Impactos da revolução tecnológica digital no mercado de trabalho
Enviada em 04/04/2021
Do surgimento da máquina à vapor até as mais avançadas automatizacões: esse tem sido o trajeto percorrido ao longo dos últimos três séculos. A Revolução Industrial do século XVIII causou profundas transformações nas estruturas de trabalho e hoje, no século XXI, de forma semelhante, a Revolução Tecnológica tem feito o mesmo. Ambas fazem com que o nível da produtividade aumente em função do tempo mas, enquanto a primeira gerou inúmeros novos trabalhos, a segunda tem feito o oposto, exigindo alta qualificação e até mesmo levando algumas profissões ao desaparecimento.
Já não é novidade que o trabalho operacional humano tem sido trocado pela robotização nas indústrias mas, recentemente - especialmente após a virada do milênio e da pandemia da COVID-19 -, serviços também têm sido intensivamente substituídos por automatizações de diversos tipos, como por exemplo os serviços administrativos e financeiros. Até mesmo professores têm sido repostos por aulas gravadas. O problema, nesse caso, é que ao contrário da Revolução Industrial, a Inteligência Artificial tem ceifado diversos trabalhos sem realocá-los em novas tarefas. Muitas marcham rumo ao dia em que não mais verão a luz do sol e sim, apenas os livros de história e museus.
A medida que ocorrem tais substituições, exige-se do profissional uma alta qualificação para desempenhar atividades que não podem ser automatizadas e/ou robotizadas - ou até mesmo para criar novas automatizações e/ou inovações. Além disso, quem perde o emprego, por não ser suficientemente qualificado, pode acabar entrando no mercado de trabalho informal, contribuindo para o sucateamento das relações de trabalho. O resultado disso, como apontado pelo sociólogo Bauman em sua série de livros sobre a liquidez contemporânea, é o afrouxamento dos vínculos, sendo nesse caso, dos empregatícios.

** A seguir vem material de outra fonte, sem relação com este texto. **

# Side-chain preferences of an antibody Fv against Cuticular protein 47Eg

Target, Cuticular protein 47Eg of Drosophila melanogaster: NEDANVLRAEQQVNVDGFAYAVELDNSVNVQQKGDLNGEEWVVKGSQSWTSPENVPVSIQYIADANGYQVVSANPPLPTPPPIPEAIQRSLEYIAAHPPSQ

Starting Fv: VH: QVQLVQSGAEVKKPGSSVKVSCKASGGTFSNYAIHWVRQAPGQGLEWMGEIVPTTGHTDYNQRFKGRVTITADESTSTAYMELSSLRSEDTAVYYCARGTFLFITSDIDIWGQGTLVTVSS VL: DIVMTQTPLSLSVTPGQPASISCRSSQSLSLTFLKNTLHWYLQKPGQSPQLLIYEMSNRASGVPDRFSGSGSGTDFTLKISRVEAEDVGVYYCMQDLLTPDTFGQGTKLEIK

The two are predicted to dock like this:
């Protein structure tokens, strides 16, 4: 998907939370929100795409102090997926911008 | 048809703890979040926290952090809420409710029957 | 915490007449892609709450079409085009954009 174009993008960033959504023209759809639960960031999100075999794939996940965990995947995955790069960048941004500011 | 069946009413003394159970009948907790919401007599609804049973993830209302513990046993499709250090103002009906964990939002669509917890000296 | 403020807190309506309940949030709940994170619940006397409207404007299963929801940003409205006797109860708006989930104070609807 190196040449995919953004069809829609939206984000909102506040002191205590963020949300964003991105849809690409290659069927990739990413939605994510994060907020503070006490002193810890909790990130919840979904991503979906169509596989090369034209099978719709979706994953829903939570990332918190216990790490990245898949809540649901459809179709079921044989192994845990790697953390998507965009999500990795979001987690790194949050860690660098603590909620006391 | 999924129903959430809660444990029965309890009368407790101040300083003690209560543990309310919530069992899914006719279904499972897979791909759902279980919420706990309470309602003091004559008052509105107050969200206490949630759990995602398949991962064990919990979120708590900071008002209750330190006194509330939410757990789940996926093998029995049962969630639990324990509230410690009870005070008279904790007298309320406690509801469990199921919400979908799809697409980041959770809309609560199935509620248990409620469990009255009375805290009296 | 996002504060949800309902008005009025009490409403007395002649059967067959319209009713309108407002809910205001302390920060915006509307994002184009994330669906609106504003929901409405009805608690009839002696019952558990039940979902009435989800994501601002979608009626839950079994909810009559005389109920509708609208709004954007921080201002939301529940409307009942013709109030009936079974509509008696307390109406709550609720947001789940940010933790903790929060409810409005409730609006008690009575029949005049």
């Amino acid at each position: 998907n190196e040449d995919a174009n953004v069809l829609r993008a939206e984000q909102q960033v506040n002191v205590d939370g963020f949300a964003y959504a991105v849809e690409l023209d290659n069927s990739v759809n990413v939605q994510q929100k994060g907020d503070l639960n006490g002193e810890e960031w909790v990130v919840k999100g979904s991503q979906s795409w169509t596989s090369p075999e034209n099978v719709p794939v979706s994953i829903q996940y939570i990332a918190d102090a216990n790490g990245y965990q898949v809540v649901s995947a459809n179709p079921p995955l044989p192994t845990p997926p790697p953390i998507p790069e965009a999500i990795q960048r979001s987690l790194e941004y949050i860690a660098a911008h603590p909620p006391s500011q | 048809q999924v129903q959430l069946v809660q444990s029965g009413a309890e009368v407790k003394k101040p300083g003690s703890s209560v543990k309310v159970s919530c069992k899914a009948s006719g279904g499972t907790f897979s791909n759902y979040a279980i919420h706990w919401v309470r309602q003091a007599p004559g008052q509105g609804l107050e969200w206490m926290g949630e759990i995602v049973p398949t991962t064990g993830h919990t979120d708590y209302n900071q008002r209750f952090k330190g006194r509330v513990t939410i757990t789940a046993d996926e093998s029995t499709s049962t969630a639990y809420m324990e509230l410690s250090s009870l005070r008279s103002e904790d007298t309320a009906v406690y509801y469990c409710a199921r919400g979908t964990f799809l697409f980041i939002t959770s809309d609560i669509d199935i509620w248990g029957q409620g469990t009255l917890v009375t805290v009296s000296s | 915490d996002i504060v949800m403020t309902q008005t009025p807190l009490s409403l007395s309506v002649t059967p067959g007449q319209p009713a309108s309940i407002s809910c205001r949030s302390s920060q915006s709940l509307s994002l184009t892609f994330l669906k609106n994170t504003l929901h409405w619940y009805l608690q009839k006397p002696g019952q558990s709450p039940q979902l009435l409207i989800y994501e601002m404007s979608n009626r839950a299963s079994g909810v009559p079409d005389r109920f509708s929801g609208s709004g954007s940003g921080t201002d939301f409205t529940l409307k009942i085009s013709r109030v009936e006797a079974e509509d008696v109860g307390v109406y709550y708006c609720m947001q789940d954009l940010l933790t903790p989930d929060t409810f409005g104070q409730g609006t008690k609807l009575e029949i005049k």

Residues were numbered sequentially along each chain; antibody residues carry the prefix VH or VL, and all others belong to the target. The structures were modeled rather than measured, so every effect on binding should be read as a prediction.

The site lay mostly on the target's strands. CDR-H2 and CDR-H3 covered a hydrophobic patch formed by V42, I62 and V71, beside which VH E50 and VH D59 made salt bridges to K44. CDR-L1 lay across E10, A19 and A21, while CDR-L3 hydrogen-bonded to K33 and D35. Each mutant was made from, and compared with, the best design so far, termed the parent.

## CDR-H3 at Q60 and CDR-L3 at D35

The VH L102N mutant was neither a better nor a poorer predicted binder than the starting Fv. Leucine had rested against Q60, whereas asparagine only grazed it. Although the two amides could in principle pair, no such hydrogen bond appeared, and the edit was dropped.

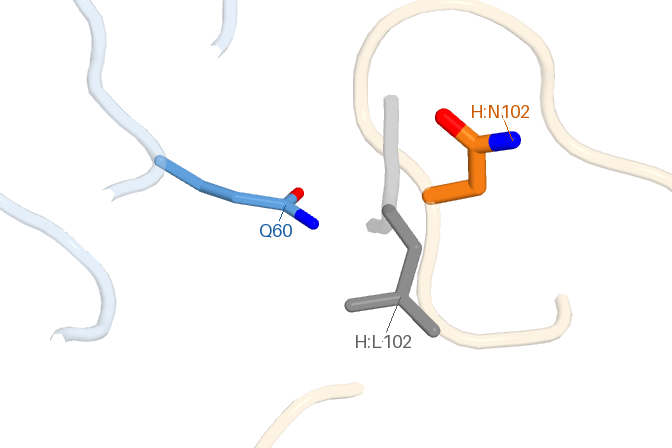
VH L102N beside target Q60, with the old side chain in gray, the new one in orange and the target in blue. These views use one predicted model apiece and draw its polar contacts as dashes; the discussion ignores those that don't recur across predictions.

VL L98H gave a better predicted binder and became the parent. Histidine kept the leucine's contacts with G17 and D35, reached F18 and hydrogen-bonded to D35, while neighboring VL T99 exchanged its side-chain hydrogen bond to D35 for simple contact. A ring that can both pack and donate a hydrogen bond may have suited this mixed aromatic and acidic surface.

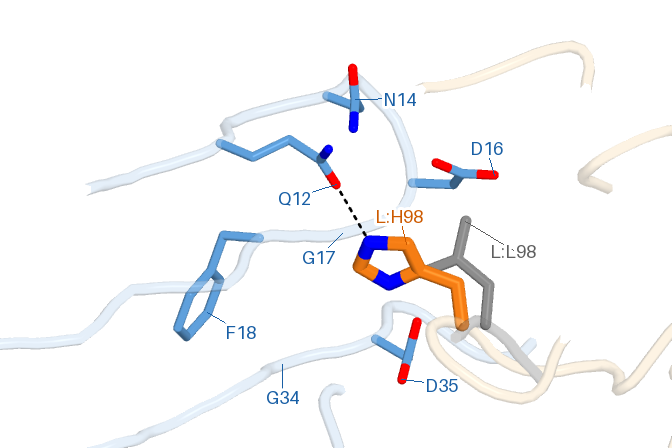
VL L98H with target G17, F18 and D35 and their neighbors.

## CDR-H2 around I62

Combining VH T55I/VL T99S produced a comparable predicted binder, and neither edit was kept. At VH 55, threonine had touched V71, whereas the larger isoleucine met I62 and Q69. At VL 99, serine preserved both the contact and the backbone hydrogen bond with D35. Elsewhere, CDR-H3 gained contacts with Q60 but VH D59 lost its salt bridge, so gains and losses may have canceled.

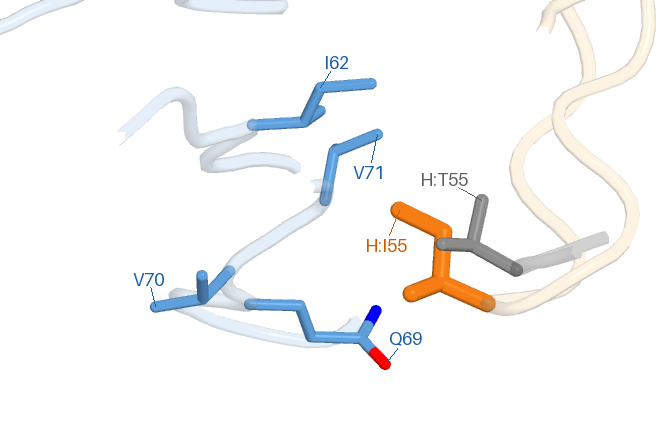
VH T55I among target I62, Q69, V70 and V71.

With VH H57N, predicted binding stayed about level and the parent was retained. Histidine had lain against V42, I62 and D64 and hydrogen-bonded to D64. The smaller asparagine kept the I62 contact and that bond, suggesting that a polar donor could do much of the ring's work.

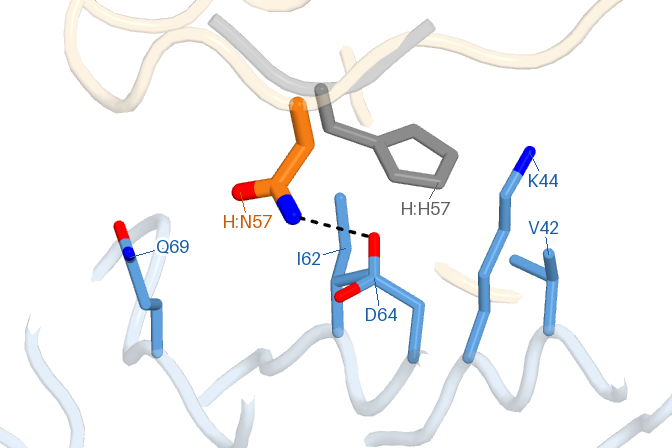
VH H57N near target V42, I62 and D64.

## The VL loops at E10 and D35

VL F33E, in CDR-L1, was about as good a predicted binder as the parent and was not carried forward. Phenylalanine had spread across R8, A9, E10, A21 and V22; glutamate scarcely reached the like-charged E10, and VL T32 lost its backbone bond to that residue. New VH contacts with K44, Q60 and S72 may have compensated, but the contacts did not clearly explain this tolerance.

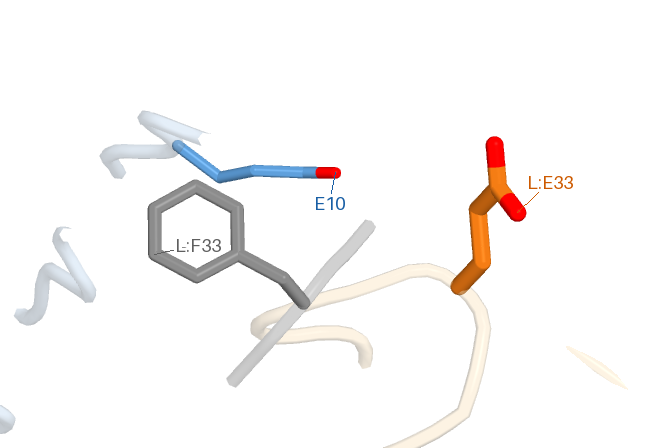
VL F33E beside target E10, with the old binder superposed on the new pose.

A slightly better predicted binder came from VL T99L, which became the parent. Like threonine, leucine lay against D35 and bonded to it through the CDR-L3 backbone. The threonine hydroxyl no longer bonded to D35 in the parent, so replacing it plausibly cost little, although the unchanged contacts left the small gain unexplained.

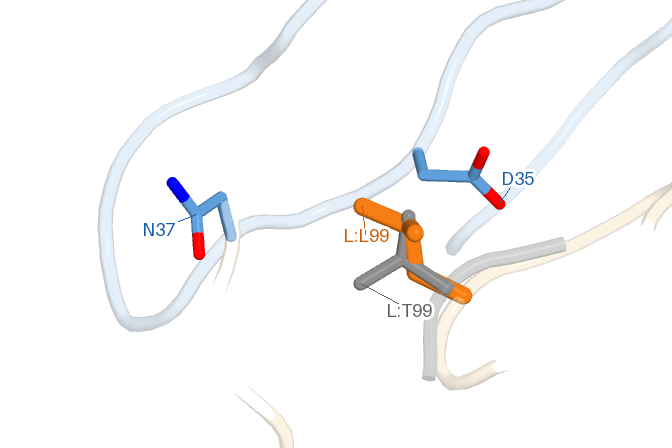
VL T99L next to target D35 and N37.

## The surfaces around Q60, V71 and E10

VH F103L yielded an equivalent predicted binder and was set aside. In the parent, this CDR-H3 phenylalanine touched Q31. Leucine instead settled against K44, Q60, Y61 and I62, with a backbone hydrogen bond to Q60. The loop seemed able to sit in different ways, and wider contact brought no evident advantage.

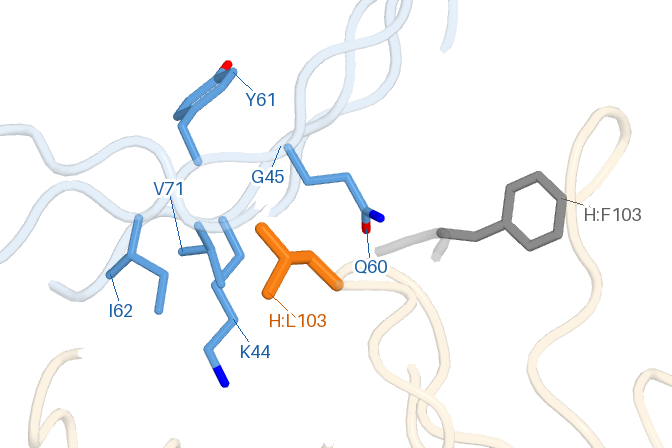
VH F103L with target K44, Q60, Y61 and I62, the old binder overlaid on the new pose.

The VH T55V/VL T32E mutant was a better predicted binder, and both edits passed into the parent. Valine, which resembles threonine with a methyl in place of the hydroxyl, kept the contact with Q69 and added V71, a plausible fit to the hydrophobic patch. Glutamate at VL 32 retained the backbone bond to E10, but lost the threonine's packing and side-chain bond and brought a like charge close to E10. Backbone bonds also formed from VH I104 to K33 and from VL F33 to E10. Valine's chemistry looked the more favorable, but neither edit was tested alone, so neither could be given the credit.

No filme “Suprema”, o personagem de Martin Ginsburg cita que a lei é um trabalho em progresso e que nunca estará pronta. Deste modo, tendo em vista o exposto anteriormente e a fim de evitar a uberização, ou seja, o detrimento dos direitos trabalhistas, é necessário que o Poder Legislativo desenvolva novas leis sobre o tema - que regulamentem o trabalho informal - e as implementem através do Diário Oficial da União. Ademais, no que tange a qualificação do profissional e seu desenvolvimento, seria interessante que empresas privadas destinassem uma fatia dos lucros provenientes das automatizações - que antes eram gastos com salários - para a promoção de cursos que habilitem o empregado a atingir as expectativas do empregador.